A few years later, Tommie is dead and so is Dad. Jimmie has become a bully and a monster himself, hating everything in his path and itching for the next fight. He's a teamster with road rage long before the term is invented, and he'll make mincemeat out of anyone who crosses his path.
Along comes that Pete fellow again—the one who "helped" Jimmie—and now he's a strapping, well-dressed dandy of a fellow. At least in Maggie's eyes, anyway. They begin to date, which Maggie sees as a prime opportunity to get away from the terribleness that is her life in the tenement. Pete loves him some entertainment, so he and Maggie attend all sorts of "fancy" (again, to her) vaudeville-type theatrical events where the audience is full of other hard-working immigrants. Beats being at home being beaten by Mom, that's for sure.
Mom and Jimmie are not impressed by the whole Pete-Maggie love connection, though. Doesn't matter if you are poor, you still have moral standards and that Maggie—well, she's making the family look bad by spending all sorts of time with that Pete. So they kick her out of the apartment. Now she has no choice but to be with Pete. Nice call.

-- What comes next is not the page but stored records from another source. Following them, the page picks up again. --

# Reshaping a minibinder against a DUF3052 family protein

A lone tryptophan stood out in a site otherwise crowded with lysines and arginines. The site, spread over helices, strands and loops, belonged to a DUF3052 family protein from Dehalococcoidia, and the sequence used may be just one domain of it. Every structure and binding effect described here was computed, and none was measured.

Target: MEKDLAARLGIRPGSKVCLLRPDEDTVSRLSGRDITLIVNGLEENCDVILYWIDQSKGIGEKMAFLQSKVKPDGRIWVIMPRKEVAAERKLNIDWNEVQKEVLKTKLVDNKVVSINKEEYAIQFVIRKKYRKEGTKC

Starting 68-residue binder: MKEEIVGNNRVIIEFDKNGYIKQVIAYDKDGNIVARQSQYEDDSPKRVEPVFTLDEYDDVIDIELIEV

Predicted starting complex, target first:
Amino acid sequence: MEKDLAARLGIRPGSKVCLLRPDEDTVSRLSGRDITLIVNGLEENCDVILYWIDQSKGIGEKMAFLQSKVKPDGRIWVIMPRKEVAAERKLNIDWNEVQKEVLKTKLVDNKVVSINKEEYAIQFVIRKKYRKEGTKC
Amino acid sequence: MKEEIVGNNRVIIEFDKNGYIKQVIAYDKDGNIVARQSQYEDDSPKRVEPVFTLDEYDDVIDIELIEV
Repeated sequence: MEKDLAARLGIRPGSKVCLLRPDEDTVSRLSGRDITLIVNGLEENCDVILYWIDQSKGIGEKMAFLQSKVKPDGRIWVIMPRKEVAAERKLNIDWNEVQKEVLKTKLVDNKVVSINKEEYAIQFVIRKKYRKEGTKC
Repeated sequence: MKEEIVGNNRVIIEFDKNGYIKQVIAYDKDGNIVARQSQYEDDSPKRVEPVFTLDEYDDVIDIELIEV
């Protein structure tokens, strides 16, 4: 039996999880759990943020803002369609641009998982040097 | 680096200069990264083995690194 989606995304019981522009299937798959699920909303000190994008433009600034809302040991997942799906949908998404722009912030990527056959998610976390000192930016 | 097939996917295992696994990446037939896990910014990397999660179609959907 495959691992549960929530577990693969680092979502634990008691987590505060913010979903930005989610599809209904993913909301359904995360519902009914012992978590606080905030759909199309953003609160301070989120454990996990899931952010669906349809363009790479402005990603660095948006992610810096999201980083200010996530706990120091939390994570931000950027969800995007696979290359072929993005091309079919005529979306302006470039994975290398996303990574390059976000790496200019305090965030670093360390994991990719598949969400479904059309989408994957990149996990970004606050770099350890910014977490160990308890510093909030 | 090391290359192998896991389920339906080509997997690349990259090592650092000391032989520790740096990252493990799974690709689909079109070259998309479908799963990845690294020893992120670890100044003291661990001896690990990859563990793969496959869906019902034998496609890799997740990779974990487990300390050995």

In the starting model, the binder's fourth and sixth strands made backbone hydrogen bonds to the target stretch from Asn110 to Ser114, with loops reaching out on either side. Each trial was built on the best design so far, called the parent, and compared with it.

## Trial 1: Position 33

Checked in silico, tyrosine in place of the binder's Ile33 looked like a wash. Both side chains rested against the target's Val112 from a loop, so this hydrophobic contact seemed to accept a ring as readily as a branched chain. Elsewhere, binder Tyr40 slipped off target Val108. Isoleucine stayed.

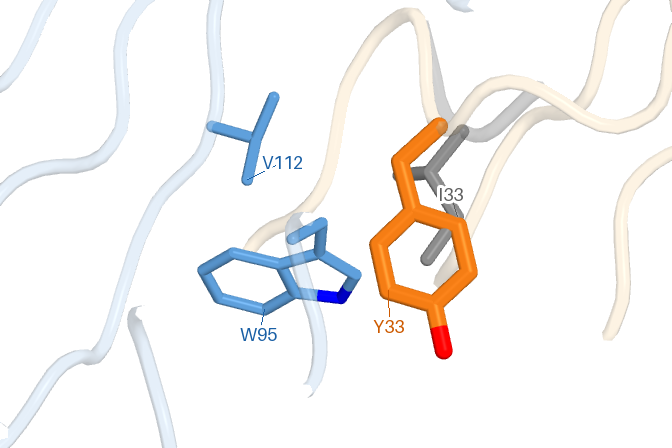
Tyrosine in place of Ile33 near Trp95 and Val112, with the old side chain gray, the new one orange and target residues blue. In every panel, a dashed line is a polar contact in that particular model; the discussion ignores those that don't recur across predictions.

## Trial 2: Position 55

Jimmie attempts to defend the family honor by beating Pete up—while Pete is at work, so that's not cool. The good times between Pete and Maggie come to a screeching halt. As sure as the day is long, Pete leaves Maggie for Nellie, an old flame who clearly has more sophistication than Maggie (which isn't hard, wide-eyed naïf that Maggie is).

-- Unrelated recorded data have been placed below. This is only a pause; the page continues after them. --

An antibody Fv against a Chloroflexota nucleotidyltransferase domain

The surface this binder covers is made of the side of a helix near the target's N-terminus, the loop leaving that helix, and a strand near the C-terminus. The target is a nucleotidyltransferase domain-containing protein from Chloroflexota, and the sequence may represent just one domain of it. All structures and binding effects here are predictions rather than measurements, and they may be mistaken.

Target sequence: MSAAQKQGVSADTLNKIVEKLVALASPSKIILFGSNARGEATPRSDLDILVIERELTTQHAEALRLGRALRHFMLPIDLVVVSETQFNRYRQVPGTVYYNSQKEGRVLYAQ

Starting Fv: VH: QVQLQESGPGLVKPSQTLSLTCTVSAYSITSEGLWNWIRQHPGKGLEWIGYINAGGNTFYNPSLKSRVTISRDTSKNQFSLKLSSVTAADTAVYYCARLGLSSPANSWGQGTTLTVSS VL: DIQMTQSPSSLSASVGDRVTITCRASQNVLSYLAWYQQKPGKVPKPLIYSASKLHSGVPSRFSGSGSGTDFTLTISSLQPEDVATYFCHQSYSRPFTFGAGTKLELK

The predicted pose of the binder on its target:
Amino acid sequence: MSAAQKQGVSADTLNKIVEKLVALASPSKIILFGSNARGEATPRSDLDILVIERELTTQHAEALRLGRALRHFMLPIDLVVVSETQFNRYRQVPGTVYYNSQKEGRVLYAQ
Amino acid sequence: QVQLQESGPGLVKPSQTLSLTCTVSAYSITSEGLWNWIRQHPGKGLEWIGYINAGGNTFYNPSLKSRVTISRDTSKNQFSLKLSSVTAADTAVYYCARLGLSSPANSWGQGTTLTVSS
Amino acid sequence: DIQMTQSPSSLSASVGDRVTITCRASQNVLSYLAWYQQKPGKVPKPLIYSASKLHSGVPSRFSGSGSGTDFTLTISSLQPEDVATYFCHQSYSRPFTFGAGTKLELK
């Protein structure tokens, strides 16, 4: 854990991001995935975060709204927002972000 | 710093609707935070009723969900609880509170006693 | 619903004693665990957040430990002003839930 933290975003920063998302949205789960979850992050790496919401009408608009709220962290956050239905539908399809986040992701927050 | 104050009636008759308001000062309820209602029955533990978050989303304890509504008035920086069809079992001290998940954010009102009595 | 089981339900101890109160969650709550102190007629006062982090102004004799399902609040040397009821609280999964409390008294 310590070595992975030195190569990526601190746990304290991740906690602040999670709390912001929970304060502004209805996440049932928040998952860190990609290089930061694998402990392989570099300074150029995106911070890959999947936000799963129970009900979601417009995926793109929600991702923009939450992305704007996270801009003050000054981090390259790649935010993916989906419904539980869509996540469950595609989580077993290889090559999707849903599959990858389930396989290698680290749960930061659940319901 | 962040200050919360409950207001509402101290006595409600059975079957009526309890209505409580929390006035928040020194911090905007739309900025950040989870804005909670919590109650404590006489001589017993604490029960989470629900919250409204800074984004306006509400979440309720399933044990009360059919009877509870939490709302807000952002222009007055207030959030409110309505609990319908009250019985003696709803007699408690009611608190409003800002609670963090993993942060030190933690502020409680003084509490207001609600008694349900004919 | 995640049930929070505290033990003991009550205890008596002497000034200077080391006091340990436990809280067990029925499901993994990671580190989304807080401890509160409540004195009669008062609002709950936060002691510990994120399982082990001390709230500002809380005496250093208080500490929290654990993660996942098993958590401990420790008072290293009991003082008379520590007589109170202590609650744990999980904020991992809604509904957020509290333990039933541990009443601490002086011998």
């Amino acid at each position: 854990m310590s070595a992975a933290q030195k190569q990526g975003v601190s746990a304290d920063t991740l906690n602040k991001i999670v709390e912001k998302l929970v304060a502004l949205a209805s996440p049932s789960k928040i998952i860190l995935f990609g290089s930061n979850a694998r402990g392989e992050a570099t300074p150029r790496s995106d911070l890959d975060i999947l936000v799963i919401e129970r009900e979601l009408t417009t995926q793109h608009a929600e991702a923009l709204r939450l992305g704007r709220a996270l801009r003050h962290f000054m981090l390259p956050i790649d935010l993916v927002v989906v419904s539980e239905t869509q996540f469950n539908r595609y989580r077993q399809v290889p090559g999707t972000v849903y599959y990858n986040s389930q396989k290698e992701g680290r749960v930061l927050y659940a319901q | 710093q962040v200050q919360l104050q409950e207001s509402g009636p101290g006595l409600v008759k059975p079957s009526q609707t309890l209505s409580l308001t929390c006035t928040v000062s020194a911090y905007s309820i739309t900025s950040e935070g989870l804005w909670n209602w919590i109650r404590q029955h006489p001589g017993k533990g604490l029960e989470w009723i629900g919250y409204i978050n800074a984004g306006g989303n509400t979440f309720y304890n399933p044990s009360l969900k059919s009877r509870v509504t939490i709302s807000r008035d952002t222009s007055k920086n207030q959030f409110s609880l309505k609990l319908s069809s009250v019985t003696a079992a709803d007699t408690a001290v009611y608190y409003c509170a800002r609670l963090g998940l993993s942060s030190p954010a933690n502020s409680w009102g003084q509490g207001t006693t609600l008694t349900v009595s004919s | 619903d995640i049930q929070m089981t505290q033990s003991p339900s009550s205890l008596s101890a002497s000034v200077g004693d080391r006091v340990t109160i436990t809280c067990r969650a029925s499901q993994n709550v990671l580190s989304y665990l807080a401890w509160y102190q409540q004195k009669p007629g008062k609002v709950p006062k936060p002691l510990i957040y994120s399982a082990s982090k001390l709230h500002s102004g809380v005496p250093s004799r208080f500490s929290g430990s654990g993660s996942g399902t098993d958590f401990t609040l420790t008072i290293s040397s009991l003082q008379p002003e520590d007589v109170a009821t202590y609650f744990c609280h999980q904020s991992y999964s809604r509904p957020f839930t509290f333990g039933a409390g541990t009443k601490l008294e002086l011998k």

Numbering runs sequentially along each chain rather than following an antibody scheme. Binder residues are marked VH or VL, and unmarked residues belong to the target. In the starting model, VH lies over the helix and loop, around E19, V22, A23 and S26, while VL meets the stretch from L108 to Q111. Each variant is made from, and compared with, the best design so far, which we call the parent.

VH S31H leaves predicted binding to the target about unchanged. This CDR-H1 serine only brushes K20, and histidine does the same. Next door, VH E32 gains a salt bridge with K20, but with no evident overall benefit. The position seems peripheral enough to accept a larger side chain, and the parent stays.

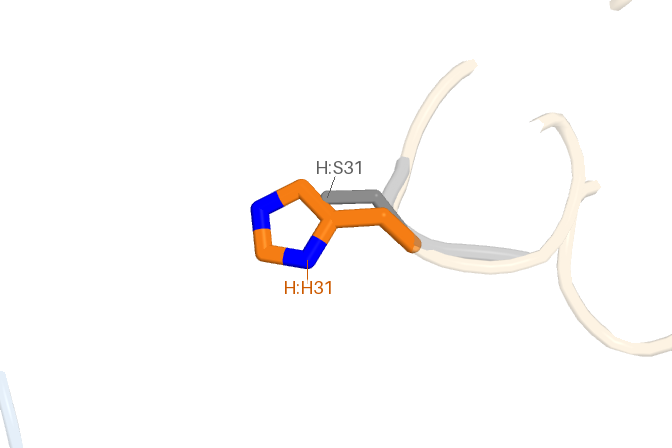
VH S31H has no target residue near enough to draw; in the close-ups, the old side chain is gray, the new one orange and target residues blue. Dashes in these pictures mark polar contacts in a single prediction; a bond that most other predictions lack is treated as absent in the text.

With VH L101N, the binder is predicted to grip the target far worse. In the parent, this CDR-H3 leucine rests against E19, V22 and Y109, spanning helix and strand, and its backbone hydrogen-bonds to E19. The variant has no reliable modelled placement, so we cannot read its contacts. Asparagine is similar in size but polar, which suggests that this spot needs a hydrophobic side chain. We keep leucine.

Now Maggie has nowhere to go. Mom is busy maligning her with the neighbors (sweet mom, eh?), so it's the streets for Maggie (hence the subtitle of the book). Crane does a little smoke-and-mirrors trick by showing us a prostitute wandering the streets but not telling us directly that it's Maggie. We know better, though. Unfortunately, the scene doesn't end well, as a creep of a guy with "bloodshot eyes and grimy hands" follows "the girl" (17.17) down to the river. You do the math.
We find Pete drunk as a skunk with a bunch of "ladies," including that Nellie. They all take advantage of his generosity and then leave him passed out on the floor.
Jimmie comes home to Mom, flatly reporting that Maggie is dead. Mom throws a spectacular fit, as neighbors make feeble attempts to console her. The book ends with Mom promising to forgive Maggie. Um… too little, too late, Ma.